I can't leave my boyfriend
Okay so...
My boyfriend and I have been together for almost three years but for almost two years, I have been cheating on him with the same guy. The guy who I have been cheating on him with I have liked even before I met my boyfriend. Honestly, I don't know why I do this. I never thought in a million years I'd be the one cheating. It's not that I don't love my boyfriend because I do but I keep finding myself having feelings for the other guy and I know that is not fair. If my boyfriend were doing this to me, I'd be devastated.. hypocritical right? I don't know why I think this way though! It's seriously killing me inside I just don't know what to do.
Like I said I do love my boyfriend but honestly, I don't know why because he is controlling and the jealous type. I can't even go over to my BEST FRIENDS house without him getting mad and I feel like why do I even put up with it? I have to keep my phone on silent whenever I'm with him because I'm scared that someone may text me that he doesn't like and he'll get mad. He once said he thinks we should get out and do more to help our relationship but I'm the only one going out in this relationship. I don't like to bring him places or parties with me because once we get there he's so grouchy and doesn't talk to anyone, and this embarrasses me. Not only all that but I have to pay for everything and I have to do A lot A lot A lot for him. Yes he works, but he lives pay check to pay check.
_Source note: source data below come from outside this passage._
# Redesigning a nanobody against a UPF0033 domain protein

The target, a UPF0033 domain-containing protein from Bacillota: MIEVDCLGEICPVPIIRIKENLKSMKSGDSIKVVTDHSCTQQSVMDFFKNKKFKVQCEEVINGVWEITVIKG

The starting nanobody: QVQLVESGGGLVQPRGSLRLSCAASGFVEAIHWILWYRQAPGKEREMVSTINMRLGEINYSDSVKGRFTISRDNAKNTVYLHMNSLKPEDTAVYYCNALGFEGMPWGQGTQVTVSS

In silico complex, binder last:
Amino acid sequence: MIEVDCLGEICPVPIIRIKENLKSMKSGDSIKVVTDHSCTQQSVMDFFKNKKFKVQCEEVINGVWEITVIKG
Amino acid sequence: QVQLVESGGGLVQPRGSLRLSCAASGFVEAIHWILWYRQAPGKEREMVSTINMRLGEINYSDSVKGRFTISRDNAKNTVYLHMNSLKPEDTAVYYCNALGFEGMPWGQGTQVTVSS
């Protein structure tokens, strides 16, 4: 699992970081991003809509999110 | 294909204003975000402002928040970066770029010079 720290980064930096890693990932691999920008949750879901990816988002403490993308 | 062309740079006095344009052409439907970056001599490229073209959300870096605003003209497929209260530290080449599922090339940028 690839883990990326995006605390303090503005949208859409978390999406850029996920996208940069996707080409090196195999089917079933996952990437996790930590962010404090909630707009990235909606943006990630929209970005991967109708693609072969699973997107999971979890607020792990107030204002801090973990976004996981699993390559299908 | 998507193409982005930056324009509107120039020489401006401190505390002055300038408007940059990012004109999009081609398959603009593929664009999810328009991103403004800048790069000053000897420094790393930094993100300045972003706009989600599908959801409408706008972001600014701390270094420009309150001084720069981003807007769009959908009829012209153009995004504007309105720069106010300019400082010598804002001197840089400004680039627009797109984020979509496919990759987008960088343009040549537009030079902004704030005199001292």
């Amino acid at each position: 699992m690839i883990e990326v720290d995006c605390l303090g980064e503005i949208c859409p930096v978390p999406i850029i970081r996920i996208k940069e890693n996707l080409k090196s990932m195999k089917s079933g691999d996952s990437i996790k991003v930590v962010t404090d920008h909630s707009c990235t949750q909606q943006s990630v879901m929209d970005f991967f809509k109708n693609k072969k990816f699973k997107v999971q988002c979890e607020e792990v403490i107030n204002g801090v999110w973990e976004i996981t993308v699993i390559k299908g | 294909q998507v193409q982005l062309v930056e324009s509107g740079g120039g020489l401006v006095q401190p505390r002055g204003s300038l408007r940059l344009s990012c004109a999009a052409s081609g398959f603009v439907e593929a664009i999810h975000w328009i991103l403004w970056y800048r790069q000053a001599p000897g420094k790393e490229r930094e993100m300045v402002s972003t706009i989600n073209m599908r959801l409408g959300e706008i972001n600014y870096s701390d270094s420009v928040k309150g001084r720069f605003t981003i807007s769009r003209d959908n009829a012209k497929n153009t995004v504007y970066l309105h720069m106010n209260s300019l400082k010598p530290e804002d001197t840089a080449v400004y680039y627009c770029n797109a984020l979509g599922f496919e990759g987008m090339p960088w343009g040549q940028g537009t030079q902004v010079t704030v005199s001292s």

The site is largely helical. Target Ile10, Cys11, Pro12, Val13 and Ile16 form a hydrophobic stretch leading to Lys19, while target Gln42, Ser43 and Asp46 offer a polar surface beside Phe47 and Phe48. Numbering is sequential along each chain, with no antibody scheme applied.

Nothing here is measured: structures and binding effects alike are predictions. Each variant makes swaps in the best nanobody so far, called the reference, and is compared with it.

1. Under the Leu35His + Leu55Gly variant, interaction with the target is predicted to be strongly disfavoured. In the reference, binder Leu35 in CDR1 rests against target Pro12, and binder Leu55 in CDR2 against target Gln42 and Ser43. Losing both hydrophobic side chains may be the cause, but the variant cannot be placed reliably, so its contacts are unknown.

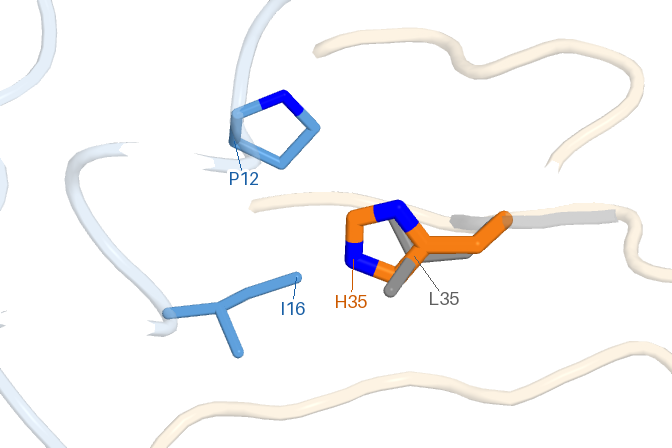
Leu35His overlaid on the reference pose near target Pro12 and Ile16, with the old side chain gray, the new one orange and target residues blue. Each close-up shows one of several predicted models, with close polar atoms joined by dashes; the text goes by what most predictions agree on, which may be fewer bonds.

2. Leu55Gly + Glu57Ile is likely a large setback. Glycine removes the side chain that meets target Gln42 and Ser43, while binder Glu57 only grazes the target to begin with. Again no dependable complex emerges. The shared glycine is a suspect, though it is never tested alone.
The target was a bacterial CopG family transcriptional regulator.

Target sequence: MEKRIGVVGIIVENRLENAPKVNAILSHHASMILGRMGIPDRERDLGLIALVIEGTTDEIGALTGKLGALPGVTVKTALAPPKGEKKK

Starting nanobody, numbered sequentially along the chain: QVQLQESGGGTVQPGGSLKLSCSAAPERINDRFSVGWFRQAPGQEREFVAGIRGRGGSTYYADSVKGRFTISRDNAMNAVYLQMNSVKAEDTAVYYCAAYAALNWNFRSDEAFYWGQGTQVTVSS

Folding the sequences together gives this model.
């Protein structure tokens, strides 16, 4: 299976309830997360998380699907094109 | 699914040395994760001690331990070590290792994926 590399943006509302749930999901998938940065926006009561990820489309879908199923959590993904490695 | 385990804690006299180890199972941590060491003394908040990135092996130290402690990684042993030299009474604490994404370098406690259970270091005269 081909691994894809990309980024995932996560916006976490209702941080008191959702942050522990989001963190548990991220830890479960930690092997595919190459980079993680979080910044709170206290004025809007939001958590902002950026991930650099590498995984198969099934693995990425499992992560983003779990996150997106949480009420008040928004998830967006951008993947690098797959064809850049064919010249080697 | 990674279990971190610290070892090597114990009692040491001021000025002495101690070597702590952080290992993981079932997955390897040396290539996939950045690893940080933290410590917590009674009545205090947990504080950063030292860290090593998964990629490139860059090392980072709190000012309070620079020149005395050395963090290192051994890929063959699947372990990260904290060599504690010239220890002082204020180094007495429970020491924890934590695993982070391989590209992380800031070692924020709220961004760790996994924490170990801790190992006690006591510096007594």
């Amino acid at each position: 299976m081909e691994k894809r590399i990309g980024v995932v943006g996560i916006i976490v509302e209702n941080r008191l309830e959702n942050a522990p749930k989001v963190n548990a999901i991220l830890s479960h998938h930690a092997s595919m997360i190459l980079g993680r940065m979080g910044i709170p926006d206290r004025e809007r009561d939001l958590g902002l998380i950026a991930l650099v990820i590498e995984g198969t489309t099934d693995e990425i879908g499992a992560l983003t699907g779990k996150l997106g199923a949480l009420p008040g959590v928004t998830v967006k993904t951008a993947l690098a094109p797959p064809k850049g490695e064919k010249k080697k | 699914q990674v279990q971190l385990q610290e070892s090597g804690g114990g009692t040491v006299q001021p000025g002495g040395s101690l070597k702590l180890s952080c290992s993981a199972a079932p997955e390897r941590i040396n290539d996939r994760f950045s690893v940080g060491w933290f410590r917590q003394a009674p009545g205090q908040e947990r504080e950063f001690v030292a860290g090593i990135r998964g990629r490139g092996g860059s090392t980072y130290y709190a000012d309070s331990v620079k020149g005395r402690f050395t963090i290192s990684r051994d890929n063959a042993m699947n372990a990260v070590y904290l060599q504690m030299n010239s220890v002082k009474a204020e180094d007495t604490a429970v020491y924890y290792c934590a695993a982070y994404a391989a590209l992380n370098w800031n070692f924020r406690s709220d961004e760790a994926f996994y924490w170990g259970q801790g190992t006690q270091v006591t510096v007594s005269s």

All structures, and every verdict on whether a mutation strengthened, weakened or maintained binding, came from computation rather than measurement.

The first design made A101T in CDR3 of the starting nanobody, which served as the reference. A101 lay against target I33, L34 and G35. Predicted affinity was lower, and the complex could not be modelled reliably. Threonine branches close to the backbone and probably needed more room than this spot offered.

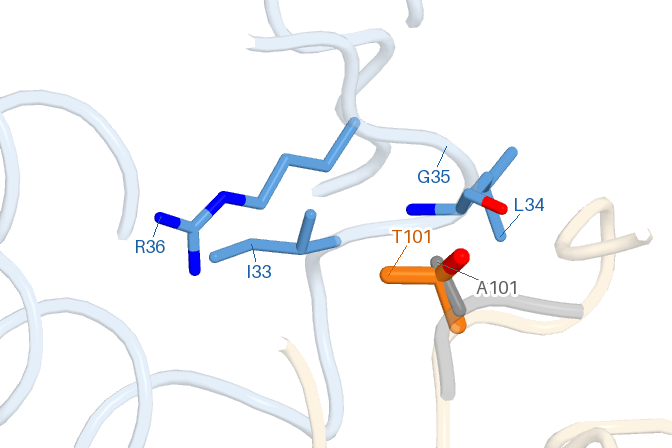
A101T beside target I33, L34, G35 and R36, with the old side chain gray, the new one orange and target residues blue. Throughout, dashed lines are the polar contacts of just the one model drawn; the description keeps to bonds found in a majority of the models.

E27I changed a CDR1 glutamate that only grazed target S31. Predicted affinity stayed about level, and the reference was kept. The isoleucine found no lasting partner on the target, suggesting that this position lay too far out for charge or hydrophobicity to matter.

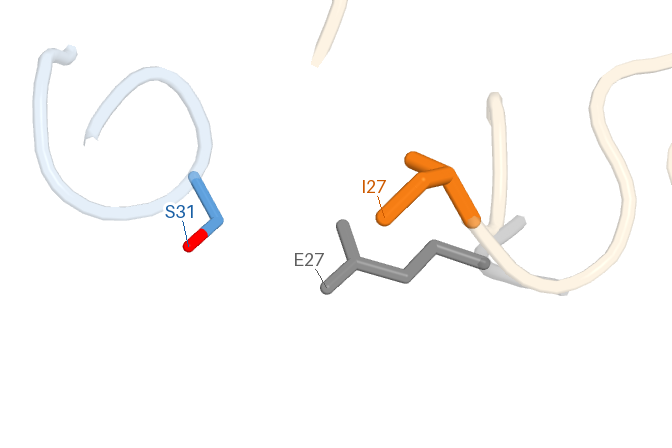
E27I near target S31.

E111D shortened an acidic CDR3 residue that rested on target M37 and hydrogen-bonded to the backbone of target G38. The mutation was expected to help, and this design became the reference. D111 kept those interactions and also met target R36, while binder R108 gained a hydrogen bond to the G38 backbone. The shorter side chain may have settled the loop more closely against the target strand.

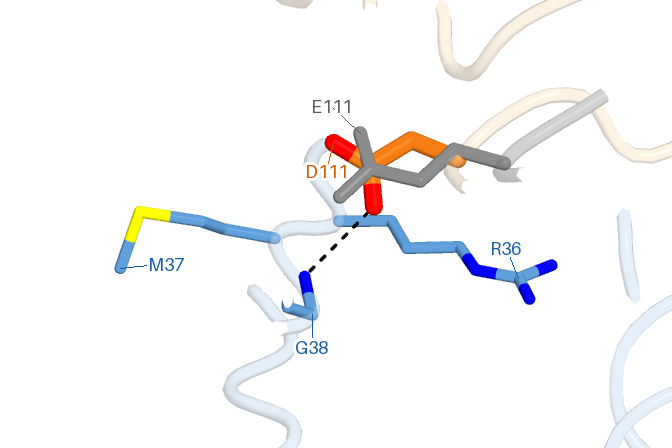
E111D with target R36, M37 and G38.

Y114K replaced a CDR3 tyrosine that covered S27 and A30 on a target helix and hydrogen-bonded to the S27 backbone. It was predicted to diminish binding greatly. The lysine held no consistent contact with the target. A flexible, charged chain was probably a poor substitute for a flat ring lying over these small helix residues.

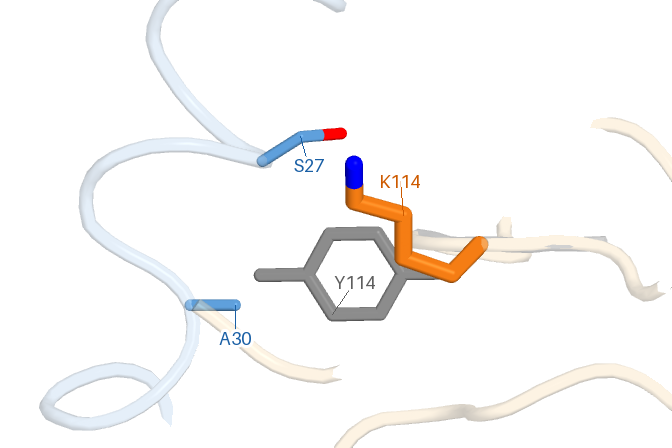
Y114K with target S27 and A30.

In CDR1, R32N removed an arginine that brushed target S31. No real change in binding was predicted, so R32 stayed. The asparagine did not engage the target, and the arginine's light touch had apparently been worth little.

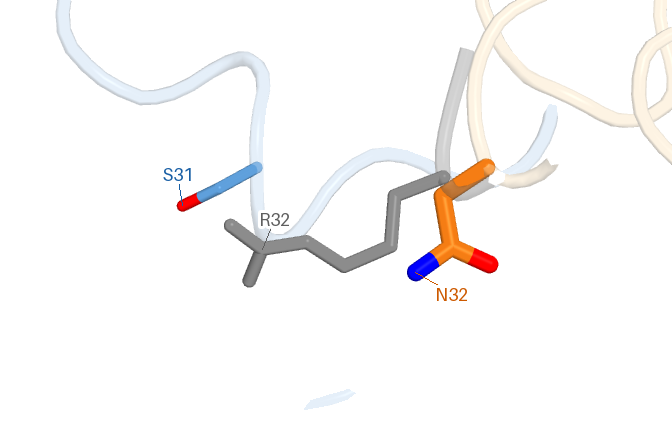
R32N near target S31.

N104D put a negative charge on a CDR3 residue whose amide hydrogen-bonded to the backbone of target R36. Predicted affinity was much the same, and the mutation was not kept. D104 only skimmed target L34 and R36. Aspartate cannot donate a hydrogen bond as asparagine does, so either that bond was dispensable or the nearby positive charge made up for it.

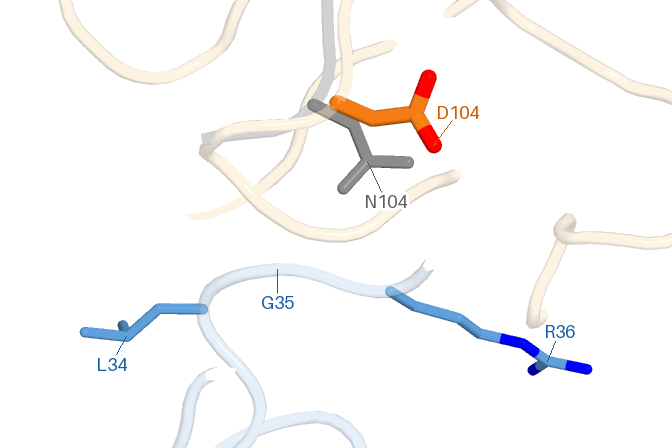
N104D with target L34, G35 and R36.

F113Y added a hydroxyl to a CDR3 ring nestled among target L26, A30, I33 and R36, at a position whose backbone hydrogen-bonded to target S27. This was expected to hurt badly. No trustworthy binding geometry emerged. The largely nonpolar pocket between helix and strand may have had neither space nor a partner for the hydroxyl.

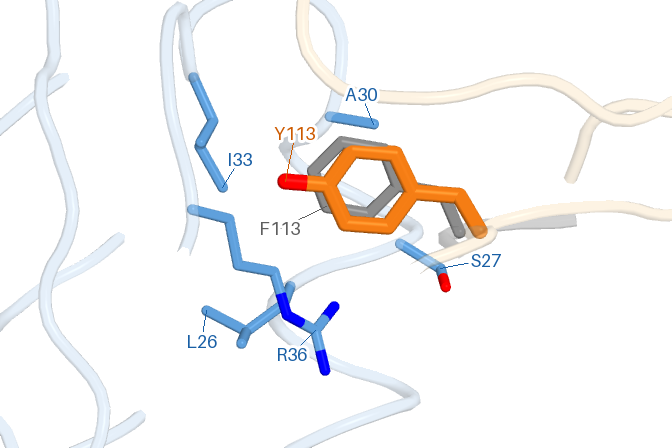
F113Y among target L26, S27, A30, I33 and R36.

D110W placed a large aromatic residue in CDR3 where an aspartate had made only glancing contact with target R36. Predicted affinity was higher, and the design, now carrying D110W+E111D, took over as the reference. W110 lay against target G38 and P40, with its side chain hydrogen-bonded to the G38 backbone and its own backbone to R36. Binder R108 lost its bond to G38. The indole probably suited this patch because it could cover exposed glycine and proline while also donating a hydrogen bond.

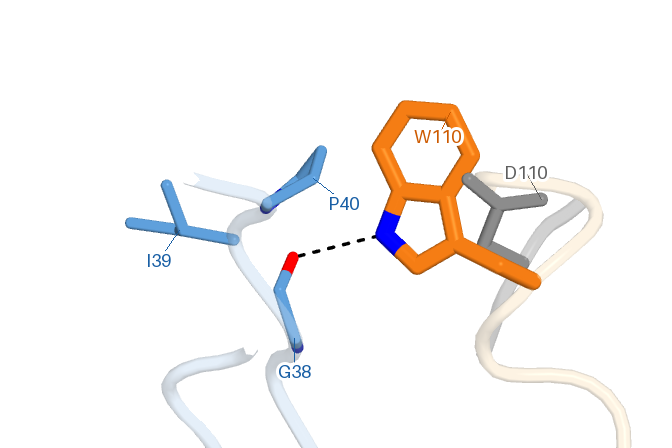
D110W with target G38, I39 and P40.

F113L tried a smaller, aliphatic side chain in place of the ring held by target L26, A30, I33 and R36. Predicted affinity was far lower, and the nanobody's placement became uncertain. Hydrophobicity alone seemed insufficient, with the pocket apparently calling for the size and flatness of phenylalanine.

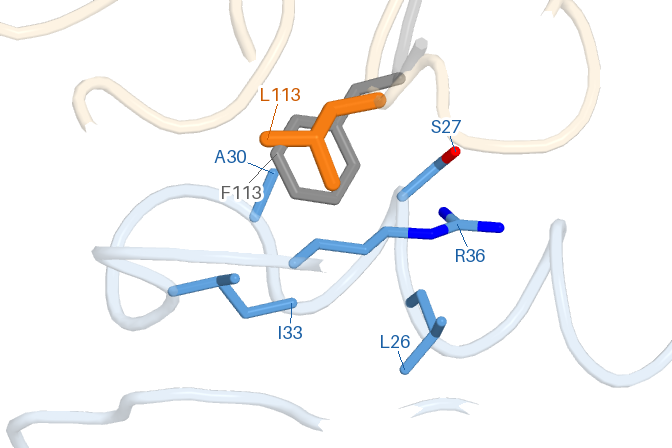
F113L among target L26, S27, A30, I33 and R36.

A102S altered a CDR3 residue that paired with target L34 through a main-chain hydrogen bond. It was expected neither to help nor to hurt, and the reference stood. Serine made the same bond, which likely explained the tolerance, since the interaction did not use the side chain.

All of this is a lot, I know. I've tried talking to friends but I feel like I just can't explain everything. I love my boyfriend and I couldn't even imagine myself without him but what the hell is a 19 year old girl suppose to do? I would feel so bad if I left him, AGAIN.- yes we did break up for a couple months but it didn't last long. When I first broke up with him he was calling me, texting me, following me, almost all day everyday. He was seriously getting on my nerves but at the same time alls I could do was cry. I felt bad and that is how we got back together.
Someone or many people... PLEASE help me. What is your opinion and what would you do if you were in my shoes?